Can you block a website? Or are there better ways of addressing undesirable content?

Over the past year we have seen mounting calls for Internet Traffic to be filtered in order to improve cybersecurity, protect intellectual property, tackle terrorism or ensure children are not exposed to adult content.  The success of the Internet Watch Foundation is used to support calls for similar approaches to be used to blacklist websites carrying other types of content. Meanwhile we have a new generation of security products and services based on using deep packet inspection to screen out traffic carrying malware and identify those who sent it. We also have the growing deployment of trusted computing technologies to check the physical identity of the devices with which we are communicating and (hopefully) those using them.

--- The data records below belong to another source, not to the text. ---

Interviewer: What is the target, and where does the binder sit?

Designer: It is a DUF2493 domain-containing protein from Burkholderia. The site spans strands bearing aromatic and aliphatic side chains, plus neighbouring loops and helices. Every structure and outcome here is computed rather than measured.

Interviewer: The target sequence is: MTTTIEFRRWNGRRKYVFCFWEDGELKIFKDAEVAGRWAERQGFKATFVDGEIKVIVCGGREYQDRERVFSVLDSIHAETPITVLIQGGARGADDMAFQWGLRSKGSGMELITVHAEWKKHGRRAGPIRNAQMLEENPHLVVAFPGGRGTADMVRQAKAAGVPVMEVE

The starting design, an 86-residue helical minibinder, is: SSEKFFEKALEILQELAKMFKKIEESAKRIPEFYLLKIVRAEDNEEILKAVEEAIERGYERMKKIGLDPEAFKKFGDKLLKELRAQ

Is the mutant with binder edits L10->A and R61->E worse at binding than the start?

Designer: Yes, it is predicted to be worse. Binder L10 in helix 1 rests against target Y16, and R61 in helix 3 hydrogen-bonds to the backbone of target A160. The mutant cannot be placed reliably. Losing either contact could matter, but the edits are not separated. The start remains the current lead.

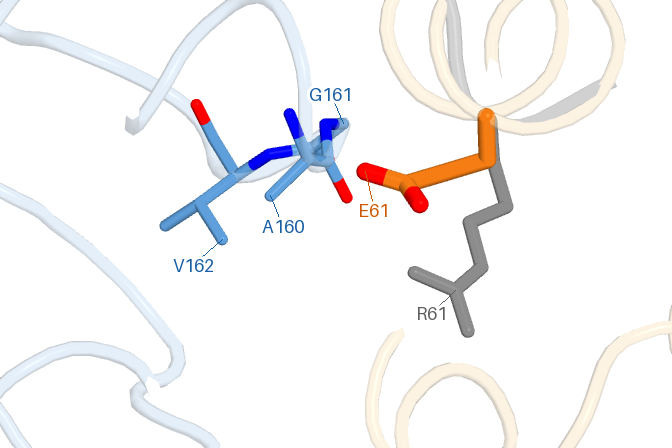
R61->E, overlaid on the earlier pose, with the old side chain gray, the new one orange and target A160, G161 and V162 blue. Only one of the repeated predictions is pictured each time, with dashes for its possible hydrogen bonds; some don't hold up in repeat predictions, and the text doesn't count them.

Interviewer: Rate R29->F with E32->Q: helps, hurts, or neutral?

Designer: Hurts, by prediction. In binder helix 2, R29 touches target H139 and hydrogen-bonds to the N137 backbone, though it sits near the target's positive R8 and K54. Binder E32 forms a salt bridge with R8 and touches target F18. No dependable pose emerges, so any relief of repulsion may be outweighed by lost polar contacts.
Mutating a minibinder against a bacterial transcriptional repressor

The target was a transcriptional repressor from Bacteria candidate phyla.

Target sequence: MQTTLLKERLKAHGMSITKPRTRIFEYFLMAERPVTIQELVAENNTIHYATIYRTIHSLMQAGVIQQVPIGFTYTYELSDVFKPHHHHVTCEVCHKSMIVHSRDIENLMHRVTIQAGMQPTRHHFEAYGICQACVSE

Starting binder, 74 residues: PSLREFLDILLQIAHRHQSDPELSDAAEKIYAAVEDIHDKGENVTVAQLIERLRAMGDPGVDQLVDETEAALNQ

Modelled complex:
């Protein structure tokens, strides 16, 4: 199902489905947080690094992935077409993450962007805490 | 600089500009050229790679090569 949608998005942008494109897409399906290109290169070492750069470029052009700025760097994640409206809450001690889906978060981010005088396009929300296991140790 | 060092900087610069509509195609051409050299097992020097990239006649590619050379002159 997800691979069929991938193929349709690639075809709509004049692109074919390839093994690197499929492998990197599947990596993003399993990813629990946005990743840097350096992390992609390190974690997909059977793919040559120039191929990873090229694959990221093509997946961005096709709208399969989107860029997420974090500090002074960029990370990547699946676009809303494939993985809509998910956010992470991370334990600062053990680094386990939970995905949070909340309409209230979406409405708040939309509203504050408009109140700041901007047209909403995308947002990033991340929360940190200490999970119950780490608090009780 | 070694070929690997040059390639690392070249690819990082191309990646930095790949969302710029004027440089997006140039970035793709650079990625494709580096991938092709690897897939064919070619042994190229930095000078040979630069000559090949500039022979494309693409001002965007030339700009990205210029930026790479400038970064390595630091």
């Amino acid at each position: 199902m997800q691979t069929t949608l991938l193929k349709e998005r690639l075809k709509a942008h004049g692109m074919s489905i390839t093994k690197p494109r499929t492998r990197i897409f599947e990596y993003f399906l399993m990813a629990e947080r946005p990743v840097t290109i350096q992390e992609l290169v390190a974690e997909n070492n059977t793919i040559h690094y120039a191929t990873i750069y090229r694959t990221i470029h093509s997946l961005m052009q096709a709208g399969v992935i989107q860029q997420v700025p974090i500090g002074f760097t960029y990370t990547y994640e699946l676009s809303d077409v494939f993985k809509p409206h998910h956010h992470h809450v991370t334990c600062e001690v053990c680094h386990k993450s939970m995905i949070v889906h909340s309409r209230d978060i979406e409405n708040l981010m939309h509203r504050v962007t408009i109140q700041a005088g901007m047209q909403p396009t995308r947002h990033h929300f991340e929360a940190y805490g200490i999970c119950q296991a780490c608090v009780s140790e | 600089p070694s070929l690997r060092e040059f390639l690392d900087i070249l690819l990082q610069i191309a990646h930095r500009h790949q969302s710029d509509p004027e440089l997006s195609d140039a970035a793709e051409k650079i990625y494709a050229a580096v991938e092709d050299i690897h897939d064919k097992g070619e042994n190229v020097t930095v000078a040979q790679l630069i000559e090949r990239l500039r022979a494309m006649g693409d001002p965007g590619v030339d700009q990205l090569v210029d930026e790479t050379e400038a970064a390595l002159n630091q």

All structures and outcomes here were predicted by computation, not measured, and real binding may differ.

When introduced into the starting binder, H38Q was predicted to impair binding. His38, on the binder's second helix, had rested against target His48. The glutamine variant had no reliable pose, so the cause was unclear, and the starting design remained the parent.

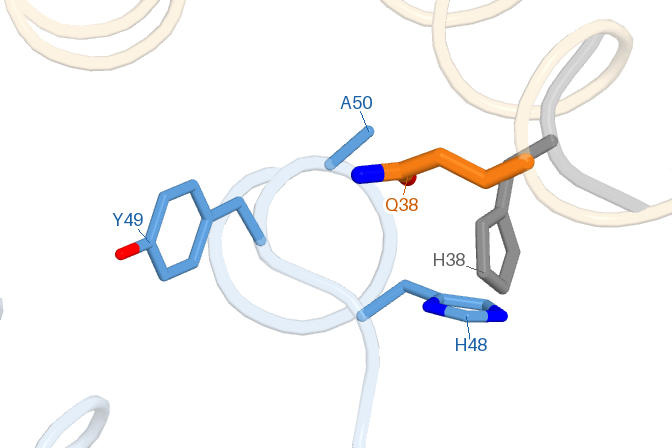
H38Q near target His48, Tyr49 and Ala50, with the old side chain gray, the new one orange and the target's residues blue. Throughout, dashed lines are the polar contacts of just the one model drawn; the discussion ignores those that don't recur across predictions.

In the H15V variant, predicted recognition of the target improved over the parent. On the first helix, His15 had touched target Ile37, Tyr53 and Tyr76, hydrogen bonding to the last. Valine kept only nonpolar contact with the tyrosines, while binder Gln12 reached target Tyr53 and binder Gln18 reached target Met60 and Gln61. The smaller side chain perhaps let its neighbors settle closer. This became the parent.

Political debate appears to be based on spending billions on filtering technologies that do not stop the technically competent from whatever malpractice they had in mind.  Hence the reason for the Conservative Technology Forum meeting that I chaired on Monday with the title “Internet Governance: can you block a website?”

We had the expected consensus that mandating the use of blocking technologies might make politicians and regulators feel good – but would not significantly reduce malpractice. I was, however,   agreeably surprised to find apparent consensus on a constructive way forward:  clarifying what constitutes “actual knowledge” and therefore removes the “innocent carrier” defence in the e-commerce directive .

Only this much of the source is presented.